Dropbox’s Carousel Jams

Dropbox has pulled the plug on Carousel, ending the photo service that it introduced just last year. Photos uploaded to Carousel will be available via the Photos section of the Dropbox app.

When I was revising Take Control of Your Digital Photos for version 2.0 (available now!), one of the more difficult parts was the chapter about online photo services. Not because there were several, but because it was hard to tell which would still be around when the book came out. It’s becoming clear that operating a mobile photo service is difficult. Promising upstarts like Everpix folded or were acquired and neglected (Flickr is the poster child for this, with parental attention waxing and waning over the years; rumor has it that Yahoo is trying to sell it now).

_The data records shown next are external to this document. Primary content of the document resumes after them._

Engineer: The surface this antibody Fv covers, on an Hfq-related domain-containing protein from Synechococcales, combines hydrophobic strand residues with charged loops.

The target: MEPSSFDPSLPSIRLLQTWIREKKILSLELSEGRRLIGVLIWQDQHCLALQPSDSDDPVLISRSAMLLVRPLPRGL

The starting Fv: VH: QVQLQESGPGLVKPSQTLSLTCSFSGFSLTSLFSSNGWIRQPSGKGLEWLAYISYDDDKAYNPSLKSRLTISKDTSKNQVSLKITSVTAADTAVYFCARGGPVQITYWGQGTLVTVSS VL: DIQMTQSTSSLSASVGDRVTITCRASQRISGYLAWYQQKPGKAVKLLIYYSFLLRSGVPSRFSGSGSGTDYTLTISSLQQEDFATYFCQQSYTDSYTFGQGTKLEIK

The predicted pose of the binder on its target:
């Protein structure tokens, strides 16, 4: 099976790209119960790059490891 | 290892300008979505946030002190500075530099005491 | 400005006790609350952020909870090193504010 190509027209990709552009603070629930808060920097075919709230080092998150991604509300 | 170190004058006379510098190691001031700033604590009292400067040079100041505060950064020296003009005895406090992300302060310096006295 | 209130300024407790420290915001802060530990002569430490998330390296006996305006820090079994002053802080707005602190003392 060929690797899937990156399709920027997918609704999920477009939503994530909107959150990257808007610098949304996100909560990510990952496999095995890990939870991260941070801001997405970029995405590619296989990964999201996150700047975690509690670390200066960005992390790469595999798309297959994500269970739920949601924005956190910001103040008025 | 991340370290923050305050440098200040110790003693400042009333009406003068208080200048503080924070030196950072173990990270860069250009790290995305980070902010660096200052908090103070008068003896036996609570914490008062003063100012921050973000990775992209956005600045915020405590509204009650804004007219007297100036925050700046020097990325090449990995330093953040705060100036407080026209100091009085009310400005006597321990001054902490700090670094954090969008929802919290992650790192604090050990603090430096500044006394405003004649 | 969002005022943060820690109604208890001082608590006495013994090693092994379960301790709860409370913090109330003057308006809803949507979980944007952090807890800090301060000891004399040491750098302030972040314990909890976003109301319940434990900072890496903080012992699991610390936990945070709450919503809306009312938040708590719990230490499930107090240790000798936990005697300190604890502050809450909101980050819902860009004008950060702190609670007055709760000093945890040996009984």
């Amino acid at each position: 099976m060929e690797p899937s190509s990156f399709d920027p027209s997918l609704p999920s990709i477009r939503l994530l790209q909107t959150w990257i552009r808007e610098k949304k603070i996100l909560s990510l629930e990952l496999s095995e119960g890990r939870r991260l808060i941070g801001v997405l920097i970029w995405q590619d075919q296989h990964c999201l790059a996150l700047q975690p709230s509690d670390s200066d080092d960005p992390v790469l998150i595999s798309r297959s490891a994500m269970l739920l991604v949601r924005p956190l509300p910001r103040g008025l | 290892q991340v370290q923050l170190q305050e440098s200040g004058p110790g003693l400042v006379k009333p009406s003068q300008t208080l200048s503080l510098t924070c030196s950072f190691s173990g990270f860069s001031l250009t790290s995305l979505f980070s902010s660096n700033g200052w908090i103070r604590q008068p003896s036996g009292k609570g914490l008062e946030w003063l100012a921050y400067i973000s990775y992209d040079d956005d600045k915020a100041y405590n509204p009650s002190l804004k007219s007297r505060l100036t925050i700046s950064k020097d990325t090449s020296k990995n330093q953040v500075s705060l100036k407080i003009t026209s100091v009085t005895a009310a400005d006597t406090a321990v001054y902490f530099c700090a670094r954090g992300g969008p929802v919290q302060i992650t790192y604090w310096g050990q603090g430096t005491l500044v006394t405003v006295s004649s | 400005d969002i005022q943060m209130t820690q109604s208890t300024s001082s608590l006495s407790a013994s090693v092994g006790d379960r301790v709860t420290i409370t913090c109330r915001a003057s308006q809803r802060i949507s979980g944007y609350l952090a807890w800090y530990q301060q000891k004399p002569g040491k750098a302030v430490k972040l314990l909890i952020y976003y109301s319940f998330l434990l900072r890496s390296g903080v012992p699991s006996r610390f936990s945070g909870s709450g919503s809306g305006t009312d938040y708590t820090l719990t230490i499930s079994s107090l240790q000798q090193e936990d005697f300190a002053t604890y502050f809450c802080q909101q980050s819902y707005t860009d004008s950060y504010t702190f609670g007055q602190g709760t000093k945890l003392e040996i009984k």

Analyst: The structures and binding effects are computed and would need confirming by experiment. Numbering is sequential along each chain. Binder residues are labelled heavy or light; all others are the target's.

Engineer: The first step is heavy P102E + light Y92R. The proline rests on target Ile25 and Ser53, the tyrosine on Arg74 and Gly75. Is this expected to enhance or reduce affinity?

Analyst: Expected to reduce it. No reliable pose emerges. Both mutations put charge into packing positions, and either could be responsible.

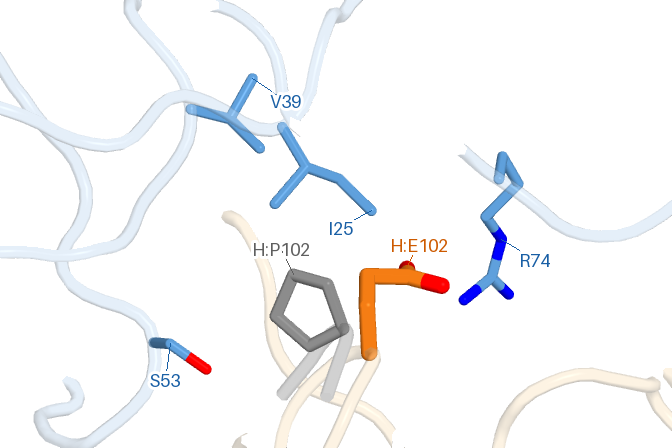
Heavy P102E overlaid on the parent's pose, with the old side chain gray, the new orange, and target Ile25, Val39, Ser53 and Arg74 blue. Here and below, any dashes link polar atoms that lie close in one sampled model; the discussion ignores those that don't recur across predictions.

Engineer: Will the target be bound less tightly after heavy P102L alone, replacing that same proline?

Carousel seemed promising because it sat directly in Dropbox’s wheelhouse: photos require a lot of storage, and Dropbox is all about storage. However, when I evaluated it, the app and service turned out to be a basic front end view of one’s photos. Amazon’s Prime Photos is the same. They’re both windows on a lot of storage, but don’t offer much else. So I chose not to include them in the book.

Google is still doing the most interesting work in this area with Google Photos, as covered in the book, actively throwing resources and ideas into not just storing photos, but making the experience of finding and viewing them enjoyable. And, of course, Apple’s iCloud Photo Library has the advantage of the Mac/iOS ecosystem behind it—if you’re willing to pay a premium for additional storage.

It’s surprising that online photo storage and sharing is a problem that still needs to be solved, given how massively popular digital photography is (mostly captured using mobile phones). The problem, as always, is making the solution profitable so that companies like Dropbox can keep improving them.